Down to the last word, output the records below, skipping any images.

|---|

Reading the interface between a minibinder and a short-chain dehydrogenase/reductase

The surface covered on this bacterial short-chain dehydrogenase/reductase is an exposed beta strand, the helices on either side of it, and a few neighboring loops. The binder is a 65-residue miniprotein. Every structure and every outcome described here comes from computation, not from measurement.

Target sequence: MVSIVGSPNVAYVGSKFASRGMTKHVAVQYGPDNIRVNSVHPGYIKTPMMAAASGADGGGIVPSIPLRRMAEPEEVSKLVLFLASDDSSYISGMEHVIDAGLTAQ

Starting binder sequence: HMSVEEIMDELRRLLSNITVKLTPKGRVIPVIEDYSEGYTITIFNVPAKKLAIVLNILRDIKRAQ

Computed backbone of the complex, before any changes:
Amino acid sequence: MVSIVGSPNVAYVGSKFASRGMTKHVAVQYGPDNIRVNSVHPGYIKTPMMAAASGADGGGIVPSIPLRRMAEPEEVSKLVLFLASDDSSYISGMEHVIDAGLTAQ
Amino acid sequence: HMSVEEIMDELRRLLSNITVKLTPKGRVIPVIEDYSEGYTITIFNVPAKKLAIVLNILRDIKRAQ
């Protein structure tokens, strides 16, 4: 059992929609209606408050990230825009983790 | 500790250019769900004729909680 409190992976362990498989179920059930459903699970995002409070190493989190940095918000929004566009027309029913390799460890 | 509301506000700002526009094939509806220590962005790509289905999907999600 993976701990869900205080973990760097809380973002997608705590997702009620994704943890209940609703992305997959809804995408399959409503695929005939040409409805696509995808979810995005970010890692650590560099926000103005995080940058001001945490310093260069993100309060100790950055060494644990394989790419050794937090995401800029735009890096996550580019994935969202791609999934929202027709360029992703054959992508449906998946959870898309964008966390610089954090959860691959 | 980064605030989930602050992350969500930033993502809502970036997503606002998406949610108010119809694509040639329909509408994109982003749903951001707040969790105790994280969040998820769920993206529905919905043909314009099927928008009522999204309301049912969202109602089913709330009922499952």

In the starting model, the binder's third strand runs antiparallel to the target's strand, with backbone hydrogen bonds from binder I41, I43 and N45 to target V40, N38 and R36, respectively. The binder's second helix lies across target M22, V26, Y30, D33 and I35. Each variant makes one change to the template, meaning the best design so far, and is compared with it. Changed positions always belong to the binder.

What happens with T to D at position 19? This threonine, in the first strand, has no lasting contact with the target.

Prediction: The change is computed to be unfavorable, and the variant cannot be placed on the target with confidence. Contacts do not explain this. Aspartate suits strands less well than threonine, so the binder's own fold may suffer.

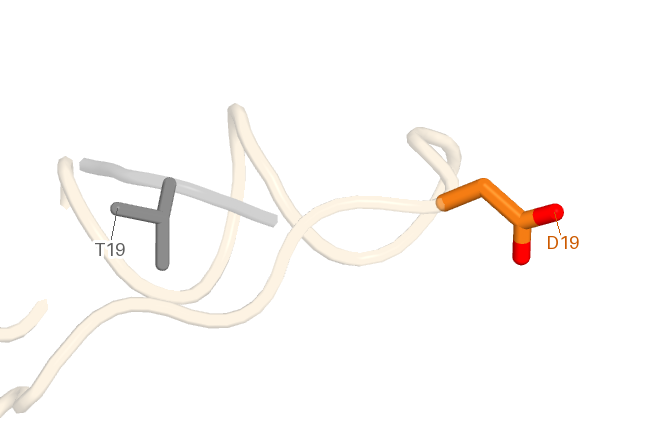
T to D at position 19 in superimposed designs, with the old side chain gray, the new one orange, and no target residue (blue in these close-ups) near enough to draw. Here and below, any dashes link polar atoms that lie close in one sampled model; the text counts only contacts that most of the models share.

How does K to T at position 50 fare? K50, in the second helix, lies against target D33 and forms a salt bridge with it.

|---|

_Problem solution_
Reading the interface between a minibinder and a short-chain dehydrogenase/reductase

The surface covered on this bacterial short-chain dehydrogenase/reductase is an exposed beta strand, the helices on either side of it, and a few neighboring loops. The binder is a 65-residue miniprotein. Every structure and every outcome described here comes from computation, not from measurement.

Target sequence: MVSIVGSPNVAYVGSKFASRGMTKHVAVQYGPDNIRVNSVHPGYIKTPMMAAASGADGGGIVPSIPLRRMAEPEEVSKLVLFLASDDSSYISGMEHVIDAGLTAQ

Starting binder sequence: HMSVEEIMDELRRLLSNITVKLTPKGRVIPVIEDYSEGYTITIFNVPAKKLAIVLNILRDIKRAQ

Computed backbone of the complex, before any changes:
Amino acid sequence: MVSIVGSPNVAYVGSKFASRGMTKHVAVQYGPDNIRVNSVHPGYIKTPMMAAASGADGGGIVPSIPLRRMAEPEEVSKLVLFLASDDSSYISGMEHVIDAGLTAQ
Amino acid sequence: HMSVEEIMDELRRLLSNITVKLTPKGRVIPVIEDYSEGYTITIFNVPAKKLAIVLNILRDIKRAQ
């Protein structure tokens, strides 16, 4: 059992929609209606408050990230825009983790 | 500790250019769900004729909680 409190992976362990498989179920059930459903699970995002409070190493989190940095918000929004566009027309029913390799460890 | 509301506000700002526009094939509806220590962005790509289905999907999600 993976701990869900205080973990760097809380973002997608705590997702009620994704943890209940609703992305997959809804995408399959409503695929005939040409409805696509995808979810995005970010890692650590560099926000103005995080940058001001945490310093260069993100309060100790950055060494644990394989790419050794937090995401800029735009890096996550580019994935969202791609999934929202027709360029992703054959992508449906998946959870898309964008966390610089954090959860691959 | 980064605030989930602050992350969500930033993502809502970036997503606002998406949610108010119809694509040639329909509408994109982003749903951001707040969790105790994280969040998820769920993206529905919905043909314009099927928008009522999204309301049912969202109602089913709330009922499952």

In the starting model, the binder's third strand runs antiparallel to the target's strand, with backbone hydrogen bonds from binder I41, I43 and N45 to target V40, N38 and R36, respectively. The binder's second helix lies across target M22, V26, Y30, D33 and I35. Each variant makes one change to the template, meaning the best design so far, and is compared with it. Changed positions always belong to the binder.

What happens with T to D at position 19? This threonine, in the first strand, has no lasting contact with the target.

Prediction: The change is computed to be unfavorable, and the variant cannot be placed on the target with confidence. Contacts do not explain this. Aspartate suits strands less well than threonine, so the binder's own fold may suffer.

T to D at position 19 in superimposed designs, with the old side chain gray, the new one orange, and no target residue (blue in these close-ups) near enough to draw. Here and below, any dashes link polar atoms that lie close in one sampled model; the text counts only contacts that most of the models share.

How does K to T at position 50 fare? K50, in the second helix, lies against target D33 and forms a salt bridge with it.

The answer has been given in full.